### Task to complete:
Scan the lines below for the string "running" and copy every one that has it.

### Items from a data source:
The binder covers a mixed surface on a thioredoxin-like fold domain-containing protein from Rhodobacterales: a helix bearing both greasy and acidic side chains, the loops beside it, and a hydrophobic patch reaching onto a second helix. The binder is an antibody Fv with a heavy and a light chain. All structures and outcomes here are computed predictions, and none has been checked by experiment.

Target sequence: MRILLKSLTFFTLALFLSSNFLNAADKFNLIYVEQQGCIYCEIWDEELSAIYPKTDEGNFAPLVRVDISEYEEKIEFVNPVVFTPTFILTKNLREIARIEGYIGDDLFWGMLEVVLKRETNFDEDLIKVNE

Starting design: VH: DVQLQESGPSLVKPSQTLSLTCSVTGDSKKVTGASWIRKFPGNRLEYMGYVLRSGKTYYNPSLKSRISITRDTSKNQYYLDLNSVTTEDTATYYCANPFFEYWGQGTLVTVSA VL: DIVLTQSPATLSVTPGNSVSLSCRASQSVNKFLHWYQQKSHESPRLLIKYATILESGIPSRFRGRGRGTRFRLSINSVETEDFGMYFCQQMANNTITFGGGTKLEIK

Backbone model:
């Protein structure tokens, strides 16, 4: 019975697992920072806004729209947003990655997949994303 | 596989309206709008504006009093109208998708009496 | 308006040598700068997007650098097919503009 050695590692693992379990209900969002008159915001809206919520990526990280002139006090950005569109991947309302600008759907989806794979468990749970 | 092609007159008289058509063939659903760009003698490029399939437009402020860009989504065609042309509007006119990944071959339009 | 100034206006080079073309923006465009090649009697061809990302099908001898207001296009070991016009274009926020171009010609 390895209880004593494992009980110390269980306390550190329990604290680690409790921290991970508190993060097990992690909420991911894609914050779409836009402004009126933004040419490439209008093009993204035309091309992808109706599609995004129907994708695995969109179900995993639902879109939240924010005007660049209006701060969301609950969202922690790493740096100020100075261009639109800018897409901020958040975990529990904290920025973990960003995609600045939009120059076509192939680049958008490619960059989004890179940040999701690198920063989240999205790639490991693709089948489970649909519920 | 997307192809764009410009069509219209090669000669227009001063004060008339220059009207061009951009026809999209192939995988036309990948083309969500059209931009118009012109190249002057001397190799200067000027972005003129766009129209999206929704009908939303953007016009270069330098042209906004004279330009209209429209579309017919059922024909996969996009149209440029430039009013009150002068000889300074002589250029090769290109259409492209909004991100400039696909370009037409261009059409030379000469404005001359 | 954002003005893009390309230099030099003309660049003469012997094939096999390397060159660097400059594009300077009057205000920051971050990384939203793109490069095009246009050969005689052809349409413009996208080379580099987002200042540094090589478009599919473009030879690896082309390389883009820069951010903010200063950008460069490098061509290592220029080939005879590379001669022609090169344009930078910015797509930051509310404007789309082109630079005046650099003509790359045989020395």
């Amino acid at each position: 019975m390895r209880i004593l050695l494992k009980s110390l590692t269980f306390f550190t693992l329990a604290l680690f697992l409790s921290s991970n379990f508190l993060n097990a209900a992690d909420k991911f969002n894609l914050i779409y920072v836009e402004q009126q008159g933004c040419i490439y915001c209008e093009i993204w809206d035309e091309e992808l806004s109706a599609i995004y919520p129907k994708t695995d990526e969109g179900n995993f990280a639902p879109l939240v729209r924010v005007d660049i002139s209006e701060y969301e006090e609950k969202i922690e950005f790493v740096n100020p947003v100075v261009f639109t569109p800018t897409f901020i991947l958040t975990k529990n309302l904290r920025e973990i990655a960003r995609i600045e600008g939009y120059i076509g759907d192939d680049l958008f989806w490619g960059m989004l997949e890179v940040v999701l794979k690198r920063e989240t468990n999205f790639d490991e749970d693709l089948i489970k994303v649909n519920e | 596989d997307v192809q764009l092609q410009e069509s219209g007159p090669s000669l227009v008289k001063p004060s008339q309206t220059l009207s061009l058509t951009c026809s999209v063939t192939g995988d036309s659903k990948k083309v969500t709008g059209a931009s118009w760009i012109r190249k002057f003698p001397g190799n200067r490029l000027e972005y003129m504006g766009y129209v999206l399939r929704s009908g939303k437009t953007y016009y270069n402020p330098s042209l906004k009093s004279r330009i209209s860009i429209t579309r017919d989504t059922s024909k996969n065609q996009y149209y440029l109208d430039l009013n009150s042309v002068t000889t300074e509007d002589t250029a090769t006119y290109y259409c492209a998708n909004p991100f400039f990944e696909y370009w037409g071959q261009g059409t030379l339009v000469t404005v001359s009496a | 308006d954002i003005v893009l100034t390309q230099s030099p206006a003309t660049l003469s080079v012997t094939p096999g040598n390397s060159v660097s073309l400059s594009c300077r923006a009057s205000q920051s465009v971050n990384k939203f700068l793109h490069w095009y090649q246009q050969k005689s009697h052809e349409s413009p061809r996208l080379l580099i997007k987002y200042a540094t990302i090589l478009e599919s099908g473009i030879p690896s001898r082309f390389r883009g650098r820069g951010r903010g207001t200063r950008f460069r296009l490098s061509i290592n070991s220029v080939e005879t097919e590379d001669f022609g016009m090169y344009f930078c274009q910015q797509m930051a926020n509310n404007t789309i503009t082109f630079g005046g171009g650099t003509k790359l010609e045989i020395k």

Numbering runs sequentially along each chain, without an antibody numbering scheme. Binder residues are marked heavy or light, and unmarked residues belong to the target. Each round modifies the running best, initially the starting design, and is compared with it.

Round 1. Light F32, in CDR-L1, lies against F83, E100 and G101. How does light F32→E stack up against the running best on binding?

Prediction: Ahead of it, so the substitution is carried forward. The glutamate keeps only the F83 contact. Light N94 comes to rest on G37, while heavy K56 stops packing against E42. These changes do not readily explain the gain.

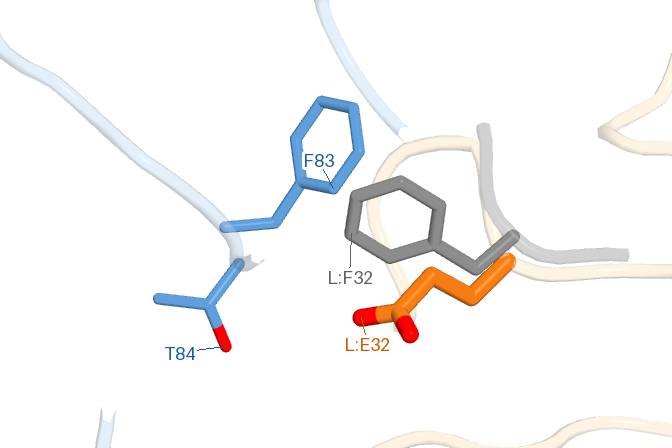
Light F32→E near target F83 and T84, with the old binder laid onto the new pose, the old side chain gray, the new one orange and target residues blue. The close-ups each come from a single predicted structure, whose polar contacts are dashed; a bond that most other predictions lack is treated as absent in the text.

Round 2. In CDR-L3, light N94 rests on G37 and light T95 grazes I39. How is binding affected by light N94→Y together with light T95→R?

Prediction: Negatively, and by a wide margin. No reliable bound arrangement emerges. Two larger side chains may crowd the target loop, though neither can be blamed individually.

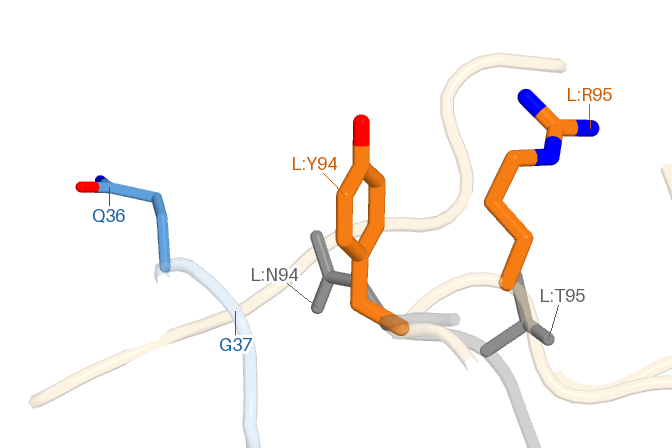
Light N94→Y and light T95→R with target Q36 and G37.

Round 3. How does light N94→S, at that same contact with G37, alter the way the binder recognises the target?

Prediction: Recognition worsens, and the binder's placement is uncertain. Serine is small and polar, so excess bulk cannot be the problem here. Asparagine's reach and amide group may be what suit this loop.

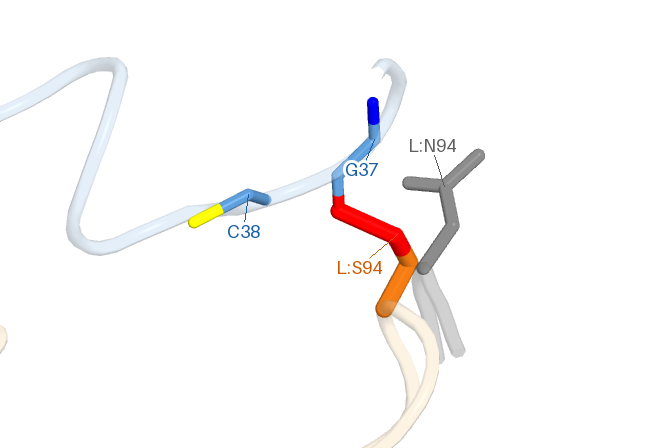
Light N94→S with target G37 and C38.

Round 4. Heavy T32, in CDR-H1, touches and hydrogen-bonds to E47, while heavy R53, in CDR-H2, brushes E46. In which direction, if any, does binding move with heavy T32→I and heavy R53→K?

### Exercise response:
Numbering runs sequentially along each chain, without an antibody numbering scheme. Binder residues are marked heavy or light, and unmarked residues belong to the target. Each round modifies the running best, initially the starting design, and is compared with it.
Round 1. Light F32, in CDR-L1, lies against F83, E100 and G101. How does light F32→E stack up against the running best on binding?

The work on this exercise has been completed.